Storie di ordinaria stregoneria. Un racconto di Diego Ducoli.
Vivian si sdraiò nel grande letto a baldacchino. Gorion, il suo compagno, russava su un fianco.
La giornata appena trascorsa era stata spossante, essere la strega di corte era un incarico importante e fitto di impegni.
Si spogliò della tunica e si coricò, chiuse gli occhi e si abbandonò al dolce oblio.
Un urlo lacerò la notte, scacciando il sonno appena giunto.
«Il famiglio» imprecò sottovoce.
«Tocca a te» gli ordinò l’uomo senza nemmeno alzare la testa dal cuscino.
«C’eri anche tu quando l’abbiamo fatto. Ogni tanto dovresti prendertene cura» ribattè.
«Certo certo. Domani» replicò girandosi su un fianco e rilasciando del gas letale dalle natiche.
La strega si alzò disgustata facendo più rumore possibile.
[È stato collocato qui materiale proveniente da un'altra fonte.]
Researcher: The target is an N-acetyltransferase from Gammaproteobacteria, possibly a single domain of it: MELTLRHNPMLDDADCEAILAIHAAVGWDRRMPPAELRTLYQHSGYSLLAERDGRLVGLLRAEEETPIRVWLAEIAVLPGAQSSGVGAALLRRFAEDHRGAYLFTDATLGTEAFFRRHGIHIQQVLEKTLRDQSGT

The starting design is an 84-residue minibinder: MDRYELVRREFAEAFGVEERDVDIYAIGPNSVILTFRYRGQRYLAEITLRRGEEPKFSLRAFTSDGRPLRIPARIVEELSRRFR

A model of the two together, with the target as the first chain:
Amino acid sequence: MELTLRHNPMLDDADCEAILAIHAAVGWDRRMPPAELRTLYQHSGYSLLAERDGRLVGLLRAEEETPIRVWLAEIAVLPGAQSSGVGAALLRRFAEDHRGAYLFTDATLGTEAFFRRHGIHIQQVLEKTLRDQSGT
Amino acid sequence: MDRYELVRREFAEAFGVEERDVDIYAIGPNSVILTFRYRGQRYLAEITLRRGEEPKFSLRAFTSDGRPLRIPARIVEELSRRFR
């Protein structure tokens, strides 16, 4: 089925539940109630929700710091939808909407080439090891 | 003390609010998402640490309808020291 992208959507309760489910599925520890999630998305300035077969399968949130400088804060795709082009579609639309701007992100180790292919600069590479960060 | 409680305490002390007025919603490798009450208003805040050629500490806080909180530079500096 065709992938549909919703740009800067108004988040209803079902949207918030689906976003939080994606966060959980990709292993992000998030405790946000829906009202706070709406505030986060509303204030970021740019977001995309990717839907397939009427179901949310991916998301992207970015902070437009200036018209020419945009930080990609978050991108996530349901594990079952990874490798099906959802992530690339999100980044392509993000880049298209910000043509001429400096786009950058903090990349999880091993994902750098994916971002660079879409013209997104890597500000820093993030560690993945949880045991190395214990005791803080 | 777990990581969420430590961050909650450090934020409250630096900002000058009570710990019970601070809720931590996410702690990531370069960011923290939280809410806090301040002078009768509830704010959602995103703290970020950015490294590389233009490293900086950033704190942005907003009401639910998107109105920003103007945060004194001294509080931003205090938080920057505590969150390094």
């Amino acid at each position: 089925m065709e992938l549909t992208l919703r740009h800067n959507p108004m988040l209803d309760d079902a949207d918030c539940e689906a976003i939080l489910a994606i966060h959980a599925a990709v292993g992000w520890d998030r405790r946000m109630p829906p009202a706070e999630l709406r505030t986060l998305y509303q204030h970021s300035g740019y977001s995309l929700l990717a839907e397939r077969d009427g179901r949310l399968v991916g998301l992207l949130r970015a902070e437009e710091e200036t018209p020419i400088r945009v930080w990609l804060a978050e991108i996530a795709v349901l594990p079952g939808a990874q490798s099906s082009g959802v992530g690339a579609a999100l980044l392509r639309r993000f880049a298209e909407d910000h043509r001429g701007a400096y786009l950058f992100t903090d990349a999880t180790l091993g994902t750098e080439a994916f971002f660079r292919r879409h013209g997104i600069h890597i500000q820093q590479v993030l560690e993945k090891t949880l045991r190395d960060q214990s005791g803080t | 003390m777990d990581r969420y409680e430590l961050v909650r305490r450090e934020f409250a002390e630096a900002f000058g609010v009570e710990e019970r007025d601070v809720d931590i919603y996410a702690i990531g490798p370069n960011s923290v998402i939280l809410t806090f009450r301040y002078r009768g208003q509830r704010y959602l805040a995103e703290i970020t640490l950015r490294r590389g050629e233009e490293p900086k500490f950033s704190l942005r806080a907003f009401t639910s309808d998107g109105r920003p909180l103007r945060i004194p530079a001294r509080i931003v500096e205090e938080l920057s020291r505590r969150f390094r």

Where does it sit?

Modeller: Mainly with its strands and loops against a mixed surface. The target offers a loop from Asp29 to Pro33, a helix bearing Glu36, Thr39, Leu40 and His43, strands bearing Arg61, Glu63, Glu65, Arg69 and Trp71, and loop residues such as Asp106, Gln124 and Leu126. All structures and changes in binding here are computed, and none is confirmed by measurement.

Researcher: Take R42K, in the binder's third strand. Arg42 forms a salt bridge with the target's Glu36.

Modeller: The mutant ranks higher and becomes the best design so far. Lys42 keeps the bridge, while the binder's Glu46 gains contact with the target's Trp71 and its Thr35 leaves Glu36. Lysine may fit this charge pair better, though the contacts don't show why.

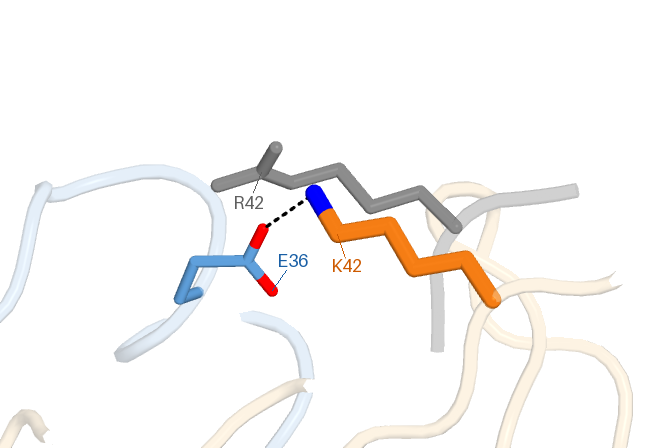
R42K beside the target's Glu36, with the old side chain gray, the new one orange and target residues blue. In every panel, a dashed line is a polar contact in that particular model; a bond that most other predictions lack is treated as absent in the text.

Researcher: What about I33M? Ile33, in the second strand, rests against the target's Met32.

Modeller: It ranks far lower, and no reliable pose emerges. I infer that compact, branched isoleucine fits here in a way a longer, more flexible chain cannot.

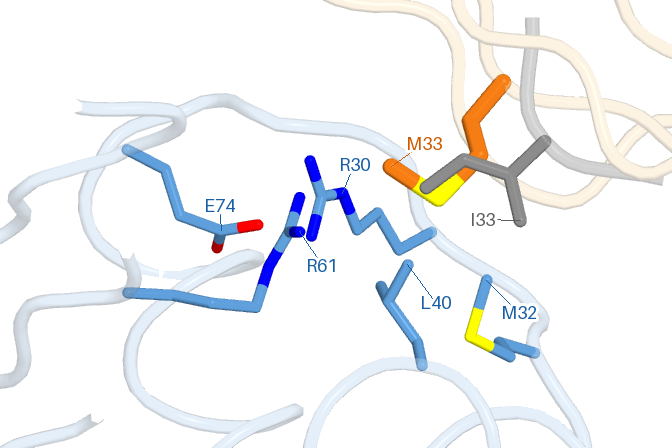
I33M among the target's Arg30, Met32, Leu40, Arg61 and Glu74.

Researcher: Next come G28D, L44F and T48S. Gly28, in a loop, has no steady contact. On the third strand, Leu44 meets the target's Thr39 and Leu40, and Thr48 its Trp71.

Una piccola, inutile vendetta nei confronti del compagno.
Gli strepiti riecheggiavano nel corridoio di pietra, gli si piantarono nella testa come una lama infuocata.
Entrò nel laboratorio e si mise all’opera.
Schioccò le dita e il fuoco prese a scoppiettare nel camino. Riempì d’acqua di Shangri-La il paiolo, frugò in giro in cerca della fiala di “Sangue di vergine”. Non era facile trovare quell’ingrediente, l’ultima era di “Quasi vergine” e l’aveva pagata uno sproposito.
Mischiò il tutto mantenendo costante la temperatura, vi unì del latte di mucca polverizzato e mescolò con cura.
Prese il paiolo e si precipitò nella stanza del demonietto. Le urla si placarono all’istante.
Due occhi baluginavano voraci, il corpo ferino era mimetizzato nelle tenebre .
La creatura gli fu addosso in un lampo, facendo ruzzolare a terra il prezioso intruglio, ma per nulla scoraggiata si mise a leccare avidamente il pavimento.
Il demone alzò gli occhi soddisfatto ed emise un verso lamentoso.
«Ho capito, ho capito» disse la donna «vieni.»
La creatura balzò in grembo alla donna e si arrampicò con le piccole dita artigliate fino al volto di lei.
Per un istante si fissarono. Vivian rimase stupita nel notare che le iridi avevano assunto lo stesso colore delle sue, ma in fondo avevano usato il suo sangue durante il rito.
Abbracciò il mostriciattolo e lo cullò dandogli delle piccole pacche sulla schiena ossuta.
Venne ricompensata con un rutto e un rigurgito maleodorante che gli colò lungo la vestaglia.
«Bene» disse disgustata «ora torna a dormire.»
La creatura non voleva lasciarla. Si aggrappò con forza e delle fusa leggere gli emersero dalla gola.
Vivian si fece intenerire, in fondo era pur sempre un cucciolo.
Lo portò con se nella sua stanza.
«Prima o poi la smetterai di mangiare questi intrugli, ma di cosa avrai bisogno dopo?» bofonchiò tra uno sbadiglio e l’altro.
Accoccolò la creatura nel letto sperando che Gorion non si accorgesse di nulla.
«Stai buono. Mi cambio e arrivo.»
Il demone si stiracchiò sornione e chiuse gli occhi.
Vivian aprì la porta del piccolo bagno e udì delle urla provenire dalla camera da letto, non fece in tempo a voltarsi che vennero sostituite da un vorace rumore di masticazione.
Alzò le spalle, era cominciato lo svezzamento.